Néanmoins, les échecs sont là et rappellent brutalement certaines des jeunes pousses africaines à leur statut de migrants. Ces sportifs bloqués dans les championnats amateurs d’Europe, de Turquie ou d’Amérique du Nord finissent empêtrés dans les méandres de l’immigration ordinaire. Flairant le bon filon, les réseaux criminels et pseudo-agents y voient là un jackpot à exploiter, au grand dam de nos talents et de leurs familles.
Des réponses associatives pour parer dans l’immédiat
Au front, plusieurs acteurs associatifs, sociaux et sportifs luttent pour améliorer les perspectives d’avenir de ces jeunes sur le continent, à l’image du camerounais Henri Bedimo, du franco-ghanéen Marcel Desailly ou encore de l’ivoirien Didier Drogba.
Des centres de formation comme Génération Football et Djambars au Sénégal, ou leur équivalent camerounais de la Kadji Sport Académie et de l’École de Football des Brasseries Camerounaises ont permis d’engranger des victoires à la CAN, aux JO comme en Coupe du Monde, tout en intégrant une dimension psycho-sociale à leur centre de formation : « Si seulement 10% des jeunes qui entrent pleins d’espoirs ressortent avec un contrat de joueur professionnel, les autres sont parés avec des diplômes et une éducation. L’objectif est bien sûr de former des footballeurs de haut niveau, mais s’ils ne font pas carrière, ils seront armés pour s’en sortir dans la vie. » expliquait l’un des directeurs du Djambars.
Plus que jamais, l’Afrique doit se doter de politiques sportives ambitieuses
Ainsi, des pistes de réponses se dessinent pour faire vivre le sport sur nos territoires. Au Nigéria, en RDC ou en Algérie, les autorités cherchent à renationaliser leurs coaches sportifs dans les sélections nationales et dans les grands clubs locaux. Côté championnat, le CHAN (Championnat d’Afrique des nations de football) voit se confronter tous les deux ans les sélections nationales des joueurs évoluant dans un club de leur pays. De même, la CAN (Coupe d’Afrique des Nations), les Jeux Africains ou les Jeux de la Francophonie sont autant de rencontres qui contribuent à définir la pleine mesure du soft power sportif de l’Afrique.
Mais c’est bien loin d’être suffisant.
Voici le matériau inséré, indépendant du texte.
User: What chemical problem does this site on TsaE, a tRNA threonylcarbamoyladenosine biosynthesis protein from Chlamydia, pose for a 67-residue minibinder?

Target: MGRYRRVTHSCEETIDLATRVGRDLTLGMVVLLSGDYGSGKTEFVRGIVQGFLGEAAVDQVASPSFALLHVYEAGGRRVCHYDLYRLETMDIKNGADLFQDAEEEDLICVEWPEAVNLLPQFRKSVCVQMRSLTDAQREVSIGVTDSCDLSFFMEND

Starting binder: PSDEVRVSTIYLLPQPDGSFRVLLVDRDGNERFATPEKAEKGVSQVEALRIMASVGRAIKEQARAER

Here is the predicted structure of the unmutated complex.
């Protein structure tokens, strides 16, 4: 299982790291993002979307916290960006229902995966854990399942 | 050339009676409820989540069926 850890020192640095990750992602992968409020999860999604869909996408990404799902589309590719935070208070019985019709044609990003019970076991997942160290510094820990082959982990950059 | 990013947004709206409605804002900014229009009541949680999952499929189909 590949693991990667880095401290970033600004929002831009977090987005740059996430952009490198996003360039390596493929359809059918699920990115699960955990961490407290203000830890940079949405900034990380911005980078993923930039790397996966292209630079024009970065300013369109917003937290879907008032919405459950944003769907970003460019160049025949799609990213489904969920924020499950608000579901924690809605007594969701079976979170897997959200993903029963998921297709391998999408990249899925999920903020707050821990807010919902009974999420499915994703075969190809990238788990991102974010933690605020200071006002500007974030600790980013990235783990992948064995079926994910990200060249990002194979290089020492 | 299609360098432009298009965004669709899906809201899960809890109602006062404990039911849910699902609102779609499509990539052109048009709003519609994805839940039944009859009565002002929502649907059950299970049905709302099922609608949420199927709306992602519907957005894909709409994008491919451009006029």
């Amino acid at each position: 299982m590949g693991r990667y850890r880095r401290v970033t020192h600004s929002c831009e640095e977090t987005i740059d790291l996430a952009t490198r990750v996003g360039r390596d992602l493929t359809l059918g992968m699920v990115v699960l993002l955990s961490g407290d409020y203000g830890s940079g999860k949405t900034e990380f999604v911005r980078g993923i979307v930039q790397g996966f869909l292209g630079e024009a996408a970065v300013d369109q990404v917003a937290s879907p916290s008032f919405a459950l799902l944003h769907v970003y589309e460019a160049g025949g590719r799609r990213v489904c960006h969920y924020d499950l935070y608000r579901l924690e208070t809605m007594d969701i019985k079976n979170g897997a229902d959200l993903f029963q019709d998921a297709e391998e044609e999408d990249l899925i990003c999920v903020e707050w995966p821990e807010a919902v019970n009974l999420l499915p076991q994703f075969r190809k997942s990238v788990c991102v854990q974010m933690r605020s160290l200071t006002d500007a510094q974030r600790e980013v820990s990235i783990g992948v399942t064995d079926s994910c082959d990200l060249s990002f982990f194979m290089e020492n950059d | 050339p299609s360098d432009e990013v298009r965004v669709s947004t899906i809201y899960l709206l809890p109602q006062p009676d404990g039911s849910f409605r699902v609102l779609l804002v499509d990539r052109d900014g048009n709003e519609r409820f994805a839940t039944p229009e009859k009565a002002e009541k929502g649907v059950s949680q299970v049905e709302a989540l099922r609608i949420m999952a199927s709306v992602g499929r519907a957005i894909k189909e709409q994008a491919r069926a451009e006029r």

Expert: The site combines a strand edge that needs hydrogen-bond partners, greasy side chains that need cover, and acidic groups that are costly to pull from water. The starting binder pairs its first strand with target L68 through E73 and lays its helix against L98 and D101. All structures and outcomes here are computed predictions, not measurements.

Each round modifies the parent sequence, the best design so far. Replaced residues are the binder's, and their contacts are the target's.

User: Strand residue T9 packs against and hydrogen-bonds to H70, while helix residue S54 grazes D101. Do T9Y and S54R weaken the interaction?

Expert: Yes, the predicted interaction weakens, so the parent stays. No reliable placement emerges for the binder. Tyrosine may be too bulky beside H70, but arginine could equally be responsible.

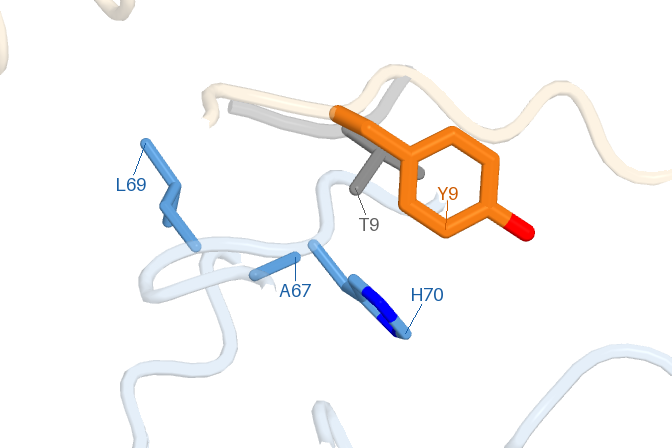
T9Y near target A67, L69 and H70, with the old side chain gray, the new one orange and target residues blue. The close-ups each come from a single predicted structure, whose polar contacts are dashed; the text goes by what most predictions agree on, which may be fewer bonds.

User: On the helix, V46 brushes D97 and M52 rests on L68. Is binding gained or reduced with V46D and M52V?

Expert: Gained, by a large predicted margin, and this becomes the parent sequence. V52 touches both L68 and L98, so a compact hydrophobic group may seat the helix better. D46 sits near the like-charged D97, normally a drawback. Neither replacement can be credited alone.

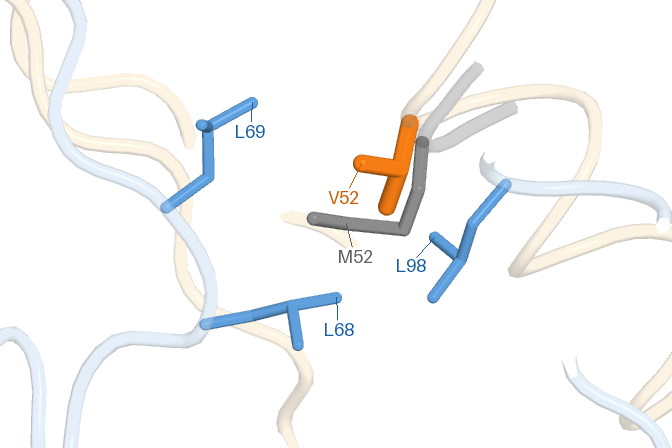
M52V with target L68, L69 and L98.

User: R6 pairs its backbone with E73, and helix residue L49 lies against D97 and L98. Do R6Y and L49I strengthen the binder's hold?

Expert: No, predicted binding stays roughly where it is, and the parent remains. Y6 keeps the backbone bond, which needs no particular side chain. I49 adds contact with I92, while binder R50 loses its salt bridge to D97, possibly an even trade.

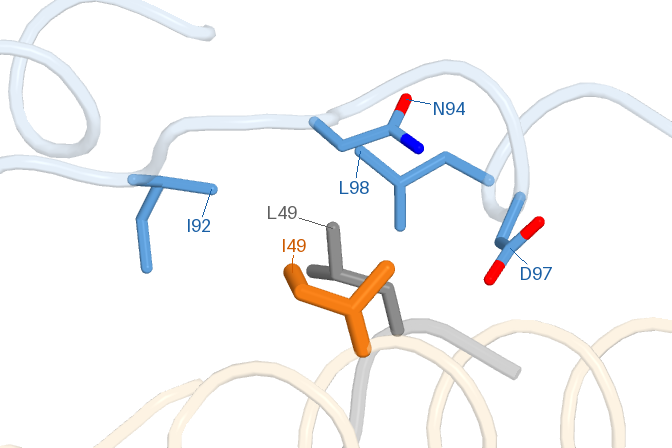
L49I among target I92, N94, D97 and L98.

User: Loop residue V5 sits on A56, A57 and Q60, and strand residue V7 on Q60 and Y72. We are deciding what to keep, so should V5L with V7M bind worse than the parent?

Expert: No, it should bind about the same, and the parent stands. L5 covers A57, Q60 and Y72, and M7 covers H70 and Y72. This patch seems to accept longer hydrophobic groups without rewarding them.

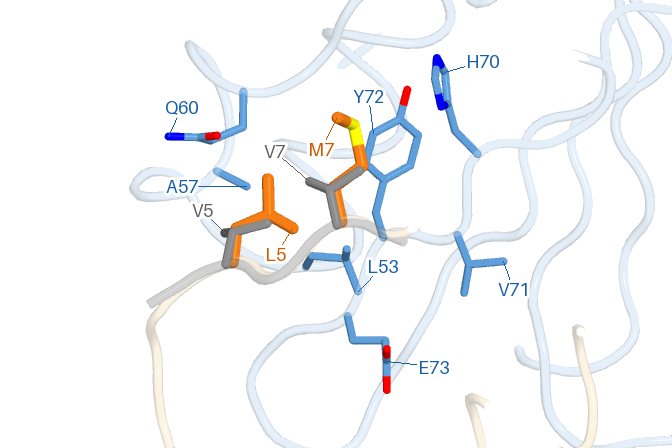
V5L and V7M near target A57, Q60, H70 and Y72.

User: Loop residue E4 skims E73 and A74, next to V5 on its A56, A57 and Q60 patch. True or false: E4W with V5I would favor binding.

Pourquoi ne pas encourager à une meilleure valorisation des parcours locaux par la sphère médiatique ou institutionnelle, avec la création de nouveaux prix et événements encourageant les célébrations locales ?
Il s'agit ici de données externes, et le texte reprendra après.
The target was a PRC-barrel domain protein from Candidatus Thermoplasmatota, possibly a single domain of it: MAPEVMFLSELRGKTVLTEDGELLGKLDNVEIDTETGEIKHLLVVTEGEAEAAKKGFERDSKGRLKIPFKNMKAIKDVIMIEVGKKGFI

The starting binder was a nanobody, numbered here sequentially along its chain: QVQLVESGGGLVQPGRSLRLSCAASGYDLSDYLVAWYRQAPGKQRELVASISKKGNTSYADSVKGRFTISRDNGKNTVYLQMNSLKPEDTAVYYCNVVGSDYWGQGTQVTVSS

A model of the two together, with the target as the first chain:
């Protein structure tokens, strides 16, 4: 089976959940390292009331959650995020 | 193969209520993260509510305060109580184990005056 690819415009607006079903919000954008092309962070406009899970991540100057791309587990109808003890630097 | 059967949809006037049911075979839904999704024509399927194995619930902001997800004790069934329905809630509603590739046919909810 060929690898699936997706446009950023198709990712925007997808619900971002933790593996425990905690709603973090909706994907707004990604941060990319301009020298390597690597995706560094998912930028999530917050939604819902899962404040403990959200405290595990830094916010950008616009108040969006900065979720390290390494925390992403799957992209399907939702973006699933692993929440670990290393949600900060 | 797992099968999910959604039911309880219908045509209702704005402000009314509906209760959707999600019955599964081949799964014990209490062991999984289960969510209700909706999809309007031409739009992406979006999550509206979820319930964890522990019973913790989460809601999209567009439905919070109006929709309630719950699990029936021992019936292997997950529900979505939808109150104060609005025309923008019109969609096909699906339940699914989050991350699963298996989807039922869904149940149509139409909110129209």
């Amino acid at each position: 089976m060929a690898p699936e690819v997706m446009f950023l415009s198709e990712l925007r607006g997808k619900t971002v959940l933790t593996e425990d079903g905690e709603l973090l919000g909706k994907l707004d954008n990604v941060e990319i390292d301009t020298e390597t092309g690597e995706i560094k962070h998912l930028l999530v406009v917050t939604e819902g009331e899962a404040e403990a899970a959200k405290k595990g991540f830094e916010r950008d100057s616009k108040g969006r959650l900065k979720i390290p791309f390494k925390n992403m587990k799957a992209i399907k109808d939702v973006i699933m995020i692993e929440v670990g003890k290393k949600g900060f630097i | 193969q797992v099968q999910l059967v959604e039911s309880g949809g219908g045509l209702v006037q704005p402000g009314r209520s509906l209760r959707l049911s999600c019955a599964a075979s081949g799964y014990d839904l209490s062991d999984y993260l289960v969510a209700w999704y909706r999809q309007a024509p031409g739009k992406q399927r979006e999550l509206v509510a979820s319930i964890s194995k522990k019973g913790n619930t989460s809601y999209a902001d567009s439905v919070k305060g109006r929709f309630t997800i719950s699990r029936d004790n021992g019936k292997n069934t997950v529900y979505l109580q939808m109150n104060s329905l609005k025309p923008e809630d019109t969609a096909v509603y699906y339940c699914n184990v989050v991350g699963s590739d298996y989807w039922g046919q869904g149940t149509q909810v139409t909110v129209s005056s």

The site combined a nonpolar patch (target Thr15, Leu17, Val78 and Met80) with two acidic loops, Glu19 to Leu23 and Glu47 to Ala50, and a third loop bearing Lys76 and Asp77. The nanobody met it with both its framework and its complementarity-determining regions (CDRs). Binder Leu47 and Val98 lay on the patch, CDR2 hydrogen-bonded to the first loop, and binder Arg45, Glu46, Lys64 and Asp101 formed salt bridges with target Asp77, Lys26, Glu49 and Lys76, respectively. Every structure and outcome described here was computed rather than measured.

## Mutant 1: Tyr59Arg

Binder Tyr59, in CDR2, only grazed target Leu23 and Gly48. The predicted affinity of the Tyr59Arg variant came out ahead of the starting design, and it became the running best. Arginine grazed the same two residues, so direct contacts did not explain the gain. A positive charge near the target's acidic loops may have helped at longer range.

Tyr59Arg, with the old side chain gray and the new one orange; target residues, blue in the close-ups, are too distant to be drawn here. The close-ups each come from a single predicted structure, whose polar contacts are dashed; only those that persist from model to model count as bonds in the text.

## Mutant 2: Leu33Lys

Par ailleurs, le budget alloué aux sports ne représente encore que 0.5% des dépenses des gouvernements africains. Une bagatelle comparée à la moyenne mondiale de 2% - d’autant plus que les budgets nationaux sont plus volumineux en Europe, en Asie ou en Amérique. Si les disciplines maîtresses (football masculin, athlétisme) souffrent gravement de ces manques chroniques, que dire alors de l’ensemble des fédérations féminines, des arts martiaux ou encore de l’e-sport ?
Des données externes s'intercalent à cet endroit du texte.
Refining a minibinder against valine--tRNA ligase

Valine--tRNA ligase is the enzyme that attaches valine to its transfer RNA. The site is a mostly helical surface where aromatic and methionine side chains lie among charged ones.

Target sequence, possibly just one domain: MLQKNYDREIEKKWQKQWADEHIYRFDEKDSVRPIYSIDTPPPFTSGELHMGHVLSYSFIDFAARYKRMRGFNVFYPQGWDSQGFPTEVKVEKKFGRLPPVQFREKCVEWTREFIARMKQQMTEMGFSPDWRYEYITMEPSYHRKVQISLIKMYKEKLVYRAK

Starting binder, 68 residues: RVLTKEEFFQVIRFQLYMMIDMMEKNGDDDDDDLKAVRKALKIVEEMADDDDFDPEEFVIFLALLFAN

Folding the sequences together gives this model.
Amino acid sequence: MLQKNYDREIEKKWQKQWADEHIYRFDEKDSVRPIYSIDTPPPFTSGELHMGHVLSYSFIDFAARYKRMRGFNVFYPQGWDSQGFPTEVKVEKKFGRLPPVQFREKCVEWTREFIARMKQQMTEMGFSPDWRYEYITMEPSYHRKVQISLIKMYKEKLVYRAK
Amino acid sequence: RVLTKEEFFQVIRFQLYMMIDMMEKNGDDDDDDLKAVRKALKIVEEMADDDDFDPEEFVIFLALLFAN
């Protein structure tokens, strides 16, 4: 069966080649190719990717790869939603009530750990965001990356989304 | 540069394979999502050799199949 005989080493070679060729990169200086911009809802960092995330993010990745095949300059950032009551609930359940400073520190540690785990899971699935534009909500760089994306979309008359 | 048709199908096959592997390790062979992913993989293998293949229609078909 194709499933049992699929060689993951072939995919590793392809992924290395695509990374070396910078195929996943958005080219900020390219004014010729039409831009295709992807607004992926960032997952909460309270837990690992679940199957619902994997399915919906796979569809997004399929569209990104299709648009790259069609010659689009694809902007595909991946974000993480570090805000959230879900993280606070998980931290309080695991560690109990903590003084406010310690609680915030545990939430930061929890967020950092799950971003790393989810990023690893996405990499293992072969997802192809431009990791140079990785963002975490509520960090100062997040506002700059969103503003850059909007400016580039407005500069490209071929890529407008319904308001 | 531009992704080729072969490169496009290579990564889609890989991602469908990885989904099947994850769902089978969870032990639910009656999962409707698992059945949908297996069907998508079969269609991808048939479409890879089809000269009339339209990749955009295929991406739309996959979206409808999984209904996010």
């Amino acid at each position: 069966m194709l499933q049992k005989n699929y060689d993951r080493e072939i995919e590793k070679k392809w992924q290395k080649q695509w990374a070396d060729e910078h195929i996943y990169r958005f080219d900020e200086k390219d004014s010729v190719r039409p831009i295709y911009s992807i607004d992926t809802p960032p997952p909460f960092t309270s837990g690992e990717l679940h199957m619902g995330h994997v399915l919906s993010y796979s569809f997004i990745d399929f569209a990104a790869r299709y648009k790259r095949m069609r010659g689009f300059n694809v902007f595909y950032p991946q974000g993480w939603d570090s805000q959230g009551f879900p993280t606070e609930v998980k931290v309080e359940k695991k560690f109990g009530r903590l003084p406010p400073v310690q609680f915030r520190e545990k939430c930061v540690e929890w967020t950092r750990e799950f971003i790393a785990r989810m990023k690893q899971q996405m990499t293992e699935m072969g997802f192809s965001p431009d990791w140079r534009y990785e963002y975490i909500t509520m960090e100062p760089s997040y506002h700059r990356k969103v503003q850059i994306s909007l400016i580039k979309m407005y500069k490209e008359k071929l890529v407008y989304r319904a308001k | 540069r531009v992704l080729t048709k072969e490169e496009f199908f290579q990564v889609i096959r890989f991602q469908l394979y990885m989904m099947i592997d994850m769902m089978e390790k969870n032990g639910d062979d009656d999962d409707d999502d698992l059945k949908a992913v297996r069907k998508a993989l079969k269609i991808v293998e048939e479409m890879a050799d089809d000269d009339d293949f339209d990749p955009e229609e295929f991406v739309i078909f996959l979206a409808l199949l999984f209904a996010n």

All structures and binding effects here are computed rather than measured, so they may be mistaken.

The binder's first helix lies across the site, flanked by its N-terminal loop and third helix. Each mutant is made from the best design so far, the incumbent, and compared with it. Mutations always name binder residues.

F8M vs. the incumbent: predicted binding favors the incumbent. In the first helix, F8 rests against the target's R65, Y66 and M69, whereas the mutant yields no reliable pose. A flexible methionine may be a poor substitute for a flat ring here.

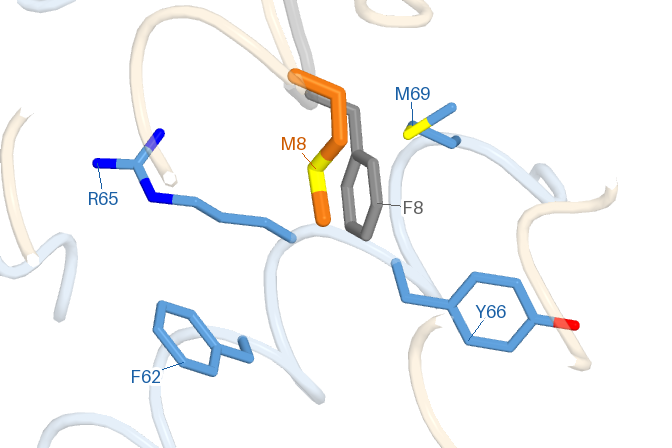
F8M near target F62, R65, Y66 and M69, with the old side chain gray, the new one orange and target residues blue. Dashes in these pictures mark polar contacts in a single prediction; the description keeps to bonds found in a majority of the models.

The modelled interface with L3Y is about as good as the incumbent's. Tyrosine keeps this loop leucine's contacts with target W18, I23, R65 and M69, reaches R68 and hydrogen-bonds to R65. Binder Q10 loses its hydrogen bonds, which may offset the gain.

Constat déplorable car le sport incarne un pan majeur du rayonnement culturel et économique du continent. Il est plus que temps pour nos autorités de passer aux actes. L’Afrique a laissé filer pendant des décennies ses cerveaux, ses bras et ses jambes, et se retrouve aujourd’hui face à son plus grand défi : faire corps avec son histoire.